A nucleic acid-based magnetic potentiometric aptasensing platform for indirect detection of prostate-specific antigen with catalytic hairpin assembly

Abstract

In this work, a new nucleic acid-based magnetic potentiometric aptasensing platform was designed for in situ amplified measurement of prostate-specific antigen (PSA) with the catalytic hairpin assembly (CHA). The nucleic acid biosensor was constructed by immobilizing thiolated hairpin DNA1 (HP1) on a screen-printed gold electrode (SPGE).
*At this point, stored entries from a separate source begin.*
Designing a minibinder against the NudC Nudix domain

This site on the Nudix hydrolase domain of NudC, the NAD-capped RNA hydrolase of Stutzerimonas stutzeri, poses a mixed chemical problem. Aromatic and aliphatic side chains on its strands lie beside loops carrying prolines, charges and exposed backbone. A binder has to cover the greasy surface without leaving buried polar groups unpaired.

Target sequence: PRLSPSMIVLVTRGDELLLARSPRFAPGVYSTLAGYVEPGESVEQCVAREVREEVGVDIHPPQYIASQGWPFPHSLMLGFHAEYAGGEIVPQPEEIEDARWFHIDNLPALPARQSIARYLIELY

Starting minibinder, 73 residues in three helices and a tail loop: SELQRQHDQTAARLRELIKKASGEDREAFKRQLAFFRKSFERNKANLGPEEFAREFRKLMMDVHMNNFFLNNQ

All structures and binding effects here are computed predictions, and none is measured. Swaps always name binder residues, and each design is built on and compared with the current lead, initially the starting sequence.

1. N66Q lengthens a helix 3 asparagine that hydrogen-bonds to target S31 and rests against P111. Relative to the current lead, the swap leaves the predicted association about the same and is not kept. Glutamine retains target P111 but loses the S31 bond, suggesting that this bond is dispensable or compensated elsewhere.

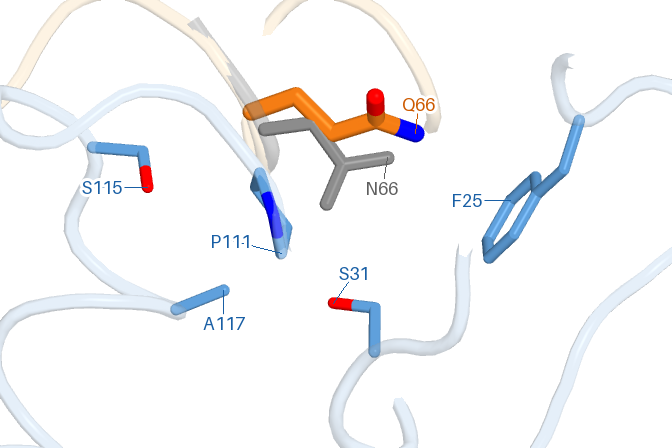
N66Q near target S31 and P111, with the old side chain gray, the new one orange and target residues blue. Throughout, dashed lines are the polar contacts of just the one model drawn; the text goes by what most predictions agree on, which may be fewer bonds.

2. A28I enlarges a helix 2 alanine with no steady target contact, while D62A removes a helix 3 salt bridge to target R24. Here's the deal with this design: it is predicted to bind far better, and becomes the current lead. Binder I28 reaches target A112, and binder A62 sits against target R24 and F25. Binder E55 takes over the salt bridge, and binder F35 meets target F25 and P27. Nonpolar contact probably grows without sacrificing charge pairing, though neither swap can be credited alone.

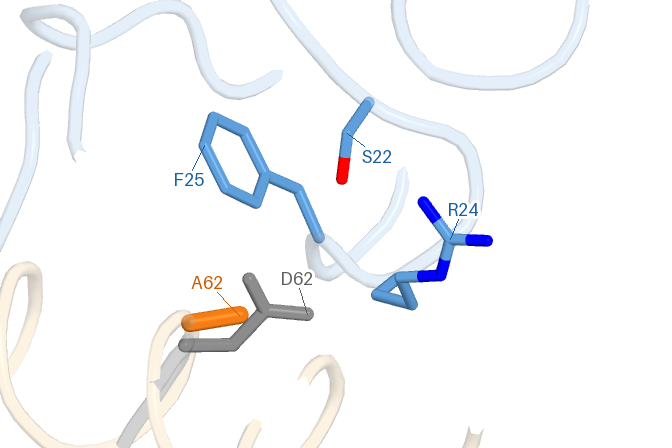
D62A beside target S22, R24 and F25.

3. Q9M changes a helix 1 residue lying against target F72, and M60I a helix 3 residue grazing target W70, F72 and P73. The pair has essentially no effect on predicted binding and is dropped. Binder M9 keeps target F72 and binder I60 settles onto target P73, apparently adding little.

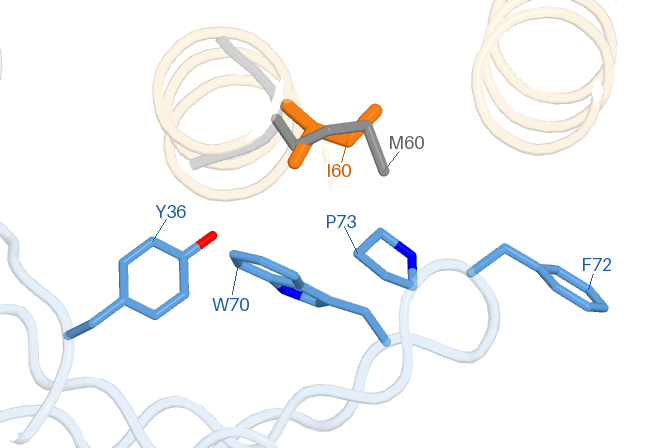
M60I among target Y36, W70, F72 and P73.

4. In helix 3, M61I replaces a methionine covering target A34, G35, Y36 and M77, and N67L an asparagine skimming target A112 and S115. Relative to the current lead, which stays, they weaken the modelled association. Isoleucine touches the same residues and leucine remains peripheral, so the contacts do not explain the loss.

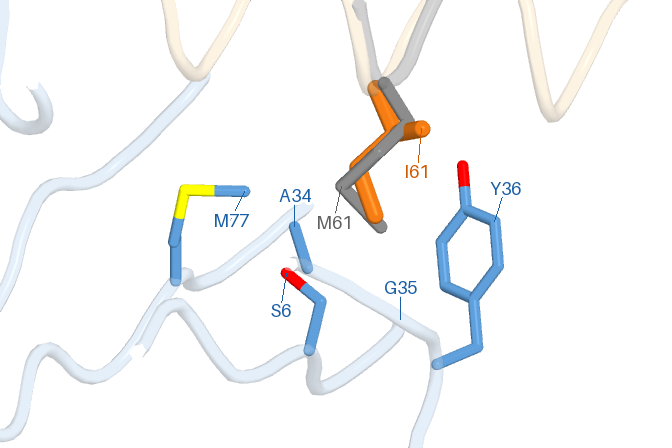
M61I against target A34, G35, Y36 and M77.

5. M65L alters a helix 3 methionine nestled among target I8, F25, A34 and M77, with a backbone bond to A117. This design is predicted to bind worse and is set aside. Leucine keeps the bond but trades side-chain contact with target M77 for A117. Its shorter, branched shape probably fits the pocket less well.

PSA-specific aptamers were conjugated onto magnetic beads through the avidin–biotin reaction, followed by hybridization with partially complementary DNA (cDNA). Introduction of target PSA could cause the detachment of cDNA from magnetic beads because of the PSA–aptamer reaction. The detached cDNA opened the immobilized HP1 on the SPGE to induce the catalytic hairpin assembly between HP1 and hairpin DNA2 (HP2), thereby resulting in the recycling of cDNA for repeated utilization. In this case, numerous HP1 and HP2 probes were opened to form many double-stranded DNA molecules on the electrode. Relative to the HP1-modified SPGE, the electric potential was shifted before and after hybridization with HP2. Under optimum conditions, the potential shift was proportional to the PSA concentration within the dynamic range of 0.01–30 ng mL⁻¹, and the limit of detection was estimated to be 9.3 pg mL⁻¹ PSA. The reproducibility with the inter-assay and intro-assay was below 10.58% (RSD). Good specificity and long-term stability were acquired for PSA measurement. Importantly, the method accuracy of nucleic acid-based magnetic potentiometric aptasensing was acceptable for analysis of human serum samples in comparison with that of reference human PSA ELISA kits.